File photo shows South Sudanese President Salva Kiir (R) and former South Sudanese first Vice-President Riek Machar (L) in Juba, capital of South Sudan, on April 26, 2016. Riek Machar was then sworn in as the country's first vice president. (Xinhua/Denis Elamu)
JUBA, Dec. 25 (Xinhua) -- A cease-fire between government and several rebel groups in war-torn South Sudan went into effect on Sunday, aiming to revive a stalled 2015 peace deal and end four years of civil war.
The South Sudanese government and numerous opposition factions on Thursday signed a cessation of hostilities agreement in Addis Ababa, Ethiopia and it began on Dec. 24.
The cease-fire agreement brokered by the Intergovernmental Authority on Development (IGAD), an east Africa regional bloc, asked the warring parties to stop military operations, demands that forces remain in their bases and further called for release of political detainees.
South Sudanese President Salva Kiir on Saturday directed the leadership of the army to comply with the agreement.

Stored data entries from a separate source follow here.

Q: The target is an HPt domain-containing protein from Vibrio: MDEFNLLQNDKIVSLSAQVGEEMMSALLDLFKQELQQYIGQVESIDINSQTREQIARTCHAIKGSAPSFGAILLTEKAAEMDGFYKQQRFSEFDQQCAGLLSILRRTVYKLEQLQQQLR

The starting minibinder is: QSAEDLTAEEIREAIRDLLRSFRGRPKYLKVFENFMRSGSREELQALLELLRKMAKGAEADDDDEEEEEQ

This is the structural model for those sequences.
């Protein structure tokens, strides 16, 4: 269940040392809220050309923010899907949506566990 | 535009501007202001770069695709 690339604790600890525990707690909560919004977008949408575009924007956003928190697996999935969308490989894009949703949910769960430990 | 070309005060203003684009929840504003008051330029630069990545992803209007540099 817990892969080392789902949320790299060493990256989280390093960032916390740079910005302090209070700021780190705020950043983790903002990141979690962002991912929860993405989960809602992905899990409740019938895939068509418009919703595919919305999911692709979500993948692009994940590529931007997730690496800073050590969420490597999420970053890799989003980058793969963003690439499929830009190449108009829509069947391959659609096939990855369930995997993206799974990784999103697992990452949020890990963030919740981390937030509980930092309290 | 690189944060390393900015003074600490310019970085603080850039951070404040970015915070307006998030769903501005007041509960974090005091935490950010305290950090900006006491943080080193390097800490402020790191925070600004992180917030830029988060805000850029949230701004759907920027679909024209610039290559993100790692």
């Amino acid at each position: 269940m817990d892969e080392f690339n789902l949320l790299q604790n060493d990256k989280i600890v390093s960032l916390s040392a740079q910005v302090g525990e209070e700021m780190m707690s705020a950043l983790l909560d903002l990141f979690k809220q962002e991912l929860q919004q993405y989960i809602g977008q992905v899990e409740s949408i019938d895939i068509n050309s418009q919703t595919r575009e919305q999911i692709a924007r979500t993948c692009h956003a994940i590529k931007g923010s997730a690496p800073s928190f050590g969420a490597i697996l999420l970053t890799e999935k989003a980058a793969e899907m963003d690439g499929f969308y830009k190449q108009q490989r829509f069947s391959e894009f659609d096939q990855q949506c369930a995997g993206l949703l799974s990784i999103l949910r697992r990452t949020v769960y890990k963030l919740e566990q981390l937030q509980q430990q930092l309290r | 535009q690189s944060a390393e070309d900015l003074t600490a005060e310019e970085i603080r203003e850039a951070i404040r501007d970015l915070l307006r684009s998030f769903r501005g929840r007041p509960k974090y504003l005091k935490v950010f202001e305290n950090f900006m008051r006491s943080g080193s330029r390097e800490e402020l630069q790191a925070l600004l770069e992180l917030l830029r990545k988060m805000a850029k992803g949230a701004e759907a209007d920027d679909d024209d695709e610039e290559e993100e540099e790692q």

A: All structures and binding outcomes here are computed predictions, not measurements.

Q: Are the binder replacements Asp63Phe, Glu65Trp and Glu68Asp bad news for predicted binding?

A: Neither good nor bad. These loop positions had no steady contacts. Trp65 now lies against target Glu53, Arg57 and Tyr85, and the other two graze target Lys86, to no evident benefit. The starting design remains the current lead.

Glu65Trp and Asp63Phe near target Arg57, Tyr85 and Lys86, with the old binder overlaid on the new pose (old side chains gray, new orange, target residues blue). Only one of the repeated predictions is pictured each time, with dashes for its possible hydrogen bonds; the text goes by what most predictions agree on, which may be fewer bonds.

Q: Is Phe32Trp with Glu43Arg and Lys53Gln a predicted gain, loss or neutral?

Riek Machar, leader of the main rebel group, Sudan People's Liberation Army-in Opposition (SPLA-IO) on Friday ordered his forces to remain in their bases and cease confrontations.
It remains unclear whether the rival factions would this time respect the latest cessation of hostilities agreement as they previously violated several others.
The United Nations Mission in South Sudan (UNMISS) on Friday called on all parties to respect the pact and work collectively to ensure durable peace in the east African nation.
"The Agreement on Cessation of Hostilities, Protection of Civilians and Humanitarian Access is an important first step in the revitalization of the peace process," UNMISS said in a statement.
"UNMISS is committed to supporting the peace process in line with its mandate through advancing reconciliation efforts, strengthening conflict resolution mechanisms, building national cohesion and engaging in regional and international peace initiatives," it added.
IGAD and the international community are betting on the High-Level Revitalization Forum convened in Addis Ababa as the last push to end the devastating conflict in the world's youngest nation.
South Sudan has been embroiled in four years of conflict that has taken a devastating toll on the people, and creating one of the fastest growing refugee crisis in the world.
A peace deal signed in August 2015 between the rival leaders under UN pressure led to the establishment of a transitional unity government in April, but was shattered by renewed fighting in July 2016.
The UN estimates that about 4 million people have been displaced internally and externally.